→ **Source data**:
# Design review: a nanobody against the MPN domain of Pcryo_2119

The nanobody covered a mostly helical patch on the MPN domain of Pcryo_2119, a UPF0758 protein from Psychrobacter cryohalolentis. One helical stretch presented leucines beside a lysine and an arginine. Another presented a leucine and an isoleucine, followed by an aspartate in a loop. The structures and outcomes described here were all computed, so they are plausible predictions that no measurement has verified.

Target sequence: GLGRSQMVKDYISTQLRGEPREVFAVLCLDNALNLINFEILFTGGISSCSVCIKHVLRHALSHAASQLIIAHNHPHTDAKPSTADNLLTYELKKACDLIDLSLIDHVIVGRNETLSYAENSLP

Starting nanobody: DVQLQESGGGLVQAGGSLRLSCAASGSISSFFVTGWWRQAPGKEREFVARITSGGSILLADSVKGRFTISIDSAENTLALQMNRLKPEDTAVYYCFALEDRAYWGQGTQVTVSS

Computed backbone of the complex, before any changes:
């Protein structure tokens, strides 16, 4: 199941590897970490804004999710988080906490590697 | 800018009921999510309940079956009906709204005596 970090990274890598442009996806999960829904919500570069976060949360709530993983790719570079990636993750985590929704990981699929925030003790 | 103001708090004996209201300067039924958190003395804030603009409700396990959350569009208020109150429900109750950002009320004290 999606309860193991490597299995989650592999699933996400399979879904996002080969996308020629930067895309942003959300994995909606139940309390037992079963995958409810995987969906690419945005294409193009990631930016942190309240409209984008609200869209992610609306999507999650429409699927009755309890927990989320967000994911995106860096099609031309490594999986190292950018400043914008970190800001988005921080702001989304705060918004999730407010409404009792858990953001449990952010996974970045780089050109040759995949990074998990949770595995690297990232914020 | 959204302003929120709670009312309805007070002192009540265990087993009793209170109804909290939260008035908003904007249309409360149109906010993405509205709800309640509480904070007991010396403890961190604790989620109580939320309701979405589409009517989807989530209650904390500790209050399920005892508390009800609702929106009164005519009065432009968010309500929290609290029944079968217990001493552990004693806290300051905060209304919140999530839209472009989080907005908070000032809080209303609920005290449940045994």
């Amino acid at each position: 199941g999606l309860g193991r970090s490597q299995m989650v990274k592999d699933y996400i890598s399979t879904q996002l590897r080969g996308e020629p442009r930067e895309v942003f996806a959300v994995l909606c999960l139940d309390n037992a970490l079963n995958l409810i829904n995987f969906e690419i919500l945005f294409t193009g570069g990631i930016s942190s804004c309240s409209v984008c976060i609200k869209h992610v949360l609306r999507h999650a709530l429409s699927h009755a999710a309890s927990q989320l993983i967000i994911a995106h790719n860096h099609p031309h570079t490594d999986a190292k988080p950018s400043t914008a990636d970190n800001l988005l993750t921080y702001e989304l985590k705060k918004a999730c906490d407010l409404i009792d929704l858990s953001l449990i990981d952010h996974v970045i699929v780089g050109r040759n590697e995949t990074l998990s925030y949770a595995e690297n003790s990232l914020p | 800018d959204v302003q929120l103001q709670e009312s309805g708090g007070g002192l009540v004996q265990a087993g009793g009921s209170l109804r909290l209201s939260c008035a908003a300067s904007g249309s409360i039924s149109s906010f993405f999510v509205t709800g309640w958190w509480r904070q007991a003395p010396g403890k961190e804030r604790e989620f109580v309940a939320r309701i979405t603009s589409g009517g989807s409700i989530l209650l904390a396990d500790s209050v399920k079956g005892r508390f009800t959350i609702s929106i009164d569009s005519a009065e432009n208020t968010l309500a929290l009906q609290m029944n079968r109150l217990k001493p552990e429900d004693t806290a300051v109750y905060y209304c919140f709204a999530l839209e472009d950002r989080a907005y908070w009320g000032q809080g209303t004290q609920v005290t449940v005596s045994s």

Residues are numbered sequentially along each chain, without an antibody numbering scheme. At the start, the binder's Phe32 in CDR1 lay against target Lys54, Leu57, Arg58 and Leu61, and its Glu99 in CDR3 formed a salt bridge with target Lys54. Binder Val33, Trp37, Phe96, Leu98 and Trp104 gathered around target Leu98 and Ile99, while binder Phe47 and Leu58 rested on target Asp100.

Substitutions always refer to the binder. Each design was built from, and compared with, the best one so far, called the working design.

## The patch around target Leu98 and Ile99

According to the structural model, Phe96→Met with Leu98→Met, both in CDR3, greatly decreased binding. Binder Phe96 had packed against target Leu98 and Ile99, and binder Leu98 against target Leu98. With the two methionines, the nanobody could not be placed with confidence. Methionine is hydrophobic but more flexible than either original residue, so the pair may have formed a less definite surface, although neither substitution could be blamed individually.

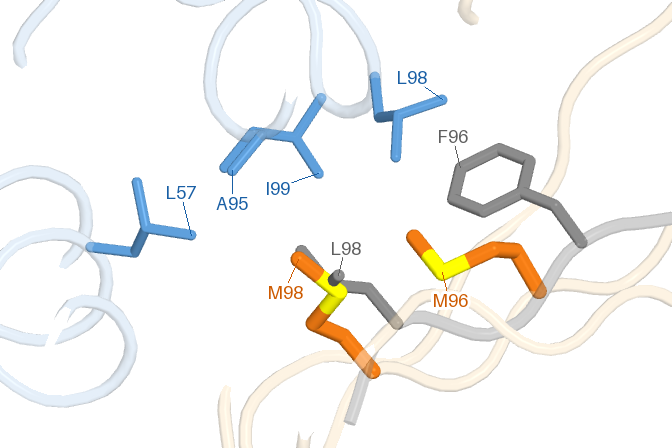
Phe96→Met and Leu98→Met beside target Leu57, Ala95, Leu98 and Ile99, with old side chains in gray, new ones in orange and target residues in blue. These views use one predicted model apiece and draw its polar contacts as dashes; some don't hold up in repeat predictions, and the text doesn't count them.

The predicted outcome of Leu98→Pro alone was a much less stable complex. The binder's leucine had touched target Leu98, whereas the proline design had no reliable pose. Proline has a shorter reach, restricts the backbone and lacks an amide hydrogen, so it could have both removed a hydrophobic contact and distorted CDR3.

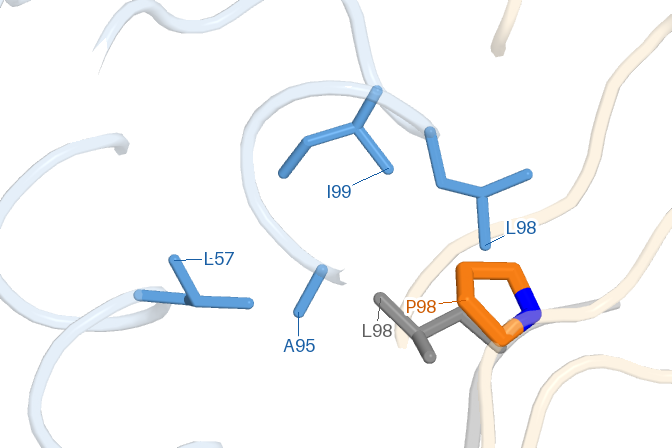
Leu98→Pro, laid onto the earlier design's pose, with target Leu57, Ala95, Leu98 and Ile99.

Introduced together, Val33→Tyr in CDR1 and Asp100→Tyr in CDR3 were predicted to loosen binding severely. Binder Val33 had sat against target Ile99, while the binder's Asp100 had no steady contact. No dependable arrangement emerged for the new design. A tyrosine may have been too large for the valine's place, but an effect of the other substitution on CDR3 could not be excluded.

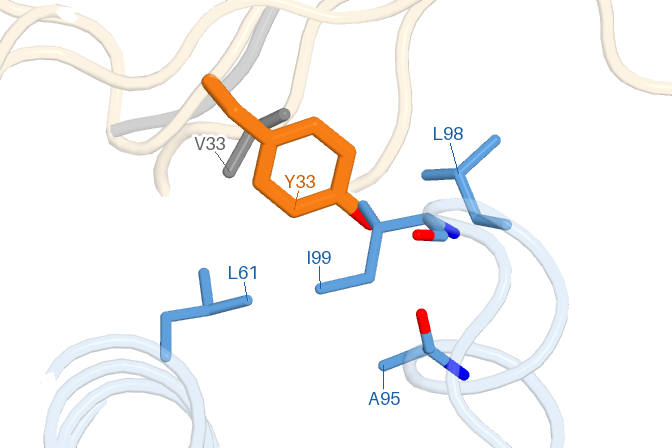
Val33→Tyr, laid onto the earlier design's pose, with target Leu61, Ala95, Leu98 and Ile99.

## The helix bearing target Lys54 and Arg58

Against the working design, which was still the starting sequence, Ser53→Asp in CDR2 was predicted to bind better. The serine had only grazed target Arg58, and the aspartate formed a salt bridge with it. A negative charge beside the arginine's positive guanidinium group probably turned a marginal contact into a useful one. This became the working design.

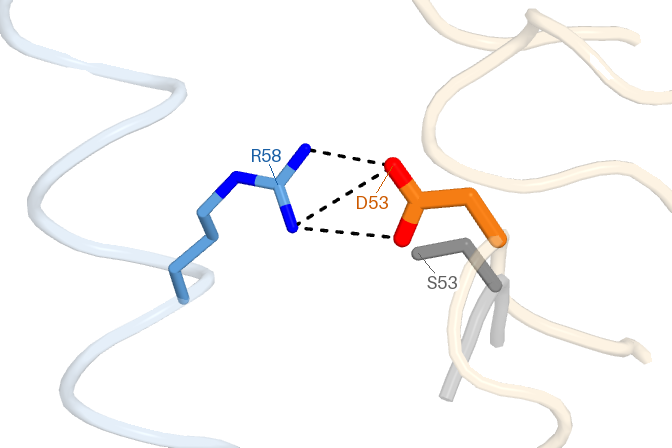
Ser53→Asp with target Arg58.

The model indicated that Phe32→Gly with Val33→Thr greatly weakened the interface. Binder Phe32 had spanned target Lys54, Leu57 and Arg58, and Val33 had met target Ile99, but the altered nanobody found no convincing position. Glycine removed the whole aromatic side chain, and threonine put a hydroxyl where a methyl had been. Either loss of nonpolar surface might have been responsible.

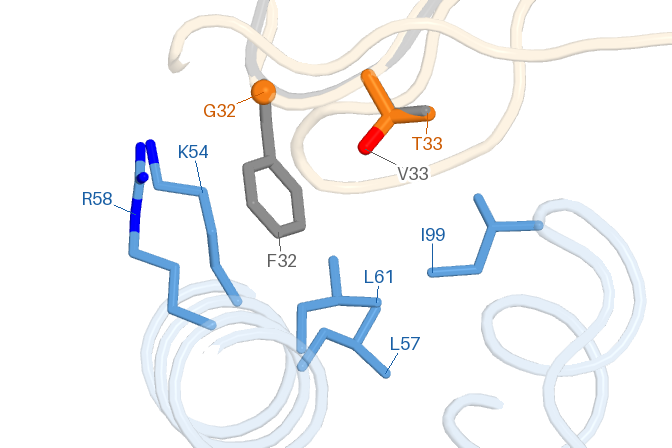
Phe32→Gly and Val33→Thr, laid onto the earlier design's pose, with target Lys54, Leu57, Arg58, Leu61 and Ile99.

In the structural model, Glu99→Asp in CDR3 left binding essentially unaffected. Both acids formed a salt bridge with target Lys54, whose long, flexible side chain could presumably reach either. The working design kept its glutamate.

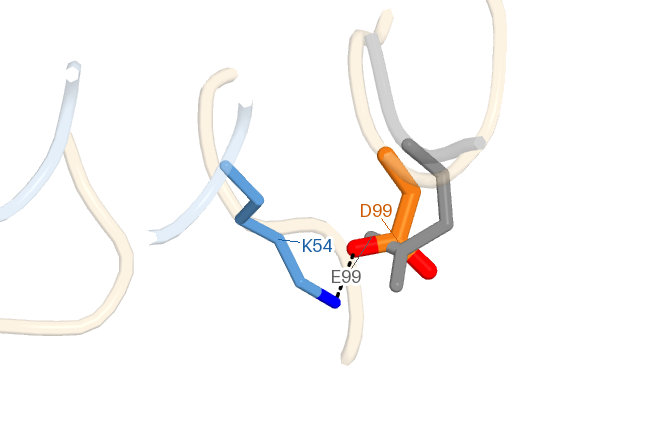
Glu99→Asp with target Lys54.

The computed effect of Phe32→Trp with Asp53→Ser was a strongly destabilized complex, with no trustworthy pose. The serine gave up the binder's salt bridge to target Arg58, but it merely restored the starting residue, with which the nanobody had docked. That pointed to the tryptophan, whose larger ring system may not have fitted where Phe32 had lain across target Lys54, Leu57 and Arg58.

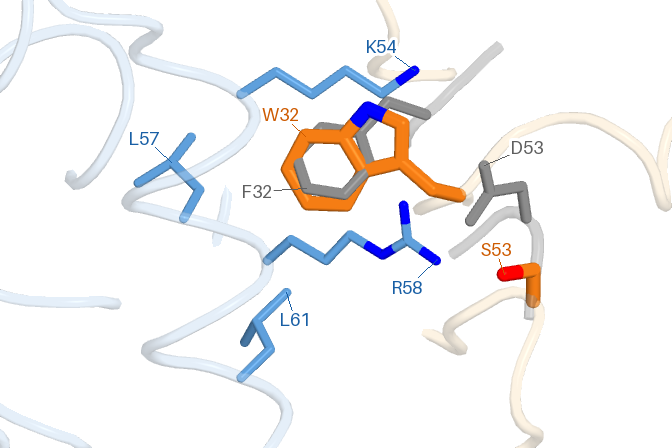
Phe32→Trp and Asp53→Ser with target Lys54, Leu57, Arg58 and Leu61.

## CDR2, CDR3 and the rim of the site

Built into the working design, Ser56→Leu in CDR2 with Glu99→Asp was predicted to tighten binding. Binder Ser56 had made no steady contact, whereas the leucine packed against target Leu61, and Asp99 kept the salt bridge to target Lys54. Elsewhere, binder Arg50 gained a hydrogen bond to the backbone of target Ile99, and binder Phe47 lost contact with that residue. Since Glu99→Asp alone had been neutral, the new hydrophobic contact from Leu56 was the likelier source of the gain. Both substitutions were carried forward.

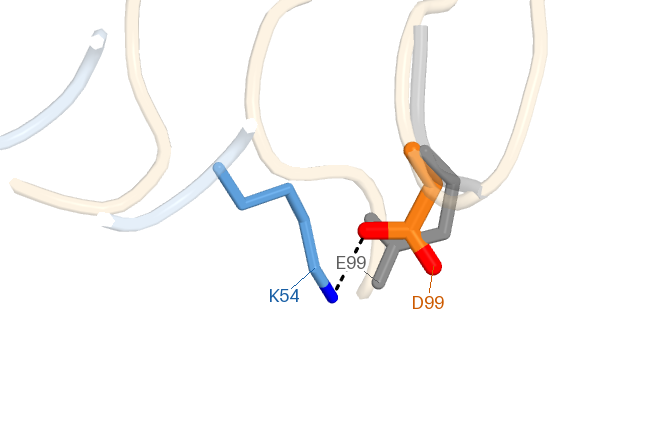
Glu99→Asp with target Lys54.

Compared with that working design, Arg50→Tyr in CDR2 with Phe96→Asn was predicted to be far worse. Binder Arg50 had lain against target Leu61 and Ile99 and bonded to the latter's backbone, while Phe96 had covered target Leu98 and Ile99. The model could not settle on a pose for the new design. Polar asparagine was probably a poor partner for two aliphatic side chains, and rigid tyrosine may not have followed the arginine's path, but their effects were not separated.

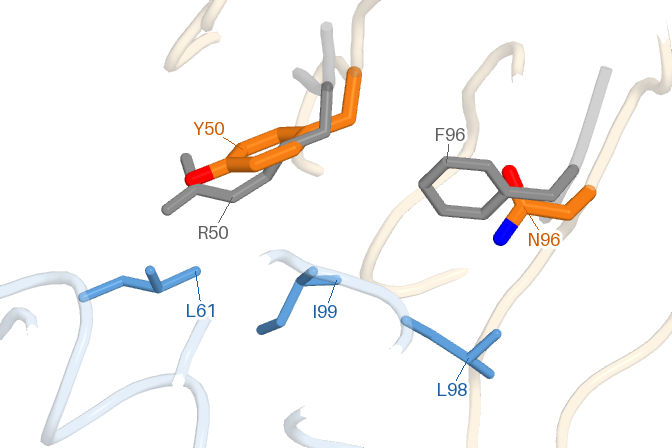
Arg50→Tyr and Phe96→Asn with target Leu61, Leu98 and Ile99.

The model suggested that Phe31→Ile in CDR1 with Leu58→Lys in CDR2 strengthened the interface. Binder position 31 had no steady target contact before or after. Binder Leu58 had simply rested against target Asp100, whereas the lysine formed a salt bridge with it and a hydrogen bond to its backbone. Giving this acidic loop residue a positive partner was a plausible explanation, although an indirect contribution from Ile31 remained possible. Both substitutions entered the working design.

→ **Work instruction**: Above are the records; copy from them only the lines starting at the one containing "## CDR2, CDR3 and the rim of the site" and ending at the one containing "Arg50→Tyr and Phe96→Asn", exactly and without pictures.

→ **Solved exercise**:
## CDR2, CDR3 and the rim of the site

Built into the working design, Ser56→Leu in CDR2 with Glu99→Asp was predicted to tighten binding. Binder Ser56 had made no steady contact, whereas the leucine packed against target Leu61, and Asp99 kept the salt bridge to target Lys54. Elsewhere, binder Arg50 gained a hydrogen bond to the backbone of target Ile99, and binder Phe47 lost contact with that residue. Since Glu99→Asp alone had been neutral, the new hydrophobic contact from Leu56 was the likelier source of the gain. Both substitutions were carried forward.

Glu99→Asp with target Lys54.

Compared with that working design, Arg50→Tyr in CDR2 with Phe96→Asn was predicted to be far worse. Binder Arg50 had lain against target Leu61 and Ile99 and bonded to the latter's backbone, while Phe96 had covered target Leu98 and Ile99. The model could not settle on a pose for the new design. Polar asparagine was probably a poor partner for two aliphatic side chains, and rigid tyrosine may not have followed the arginine's path, but their effects were not separated.

Arg50→Tyr and Phe96→Asn with target Leu61, Leu98 and Ile99.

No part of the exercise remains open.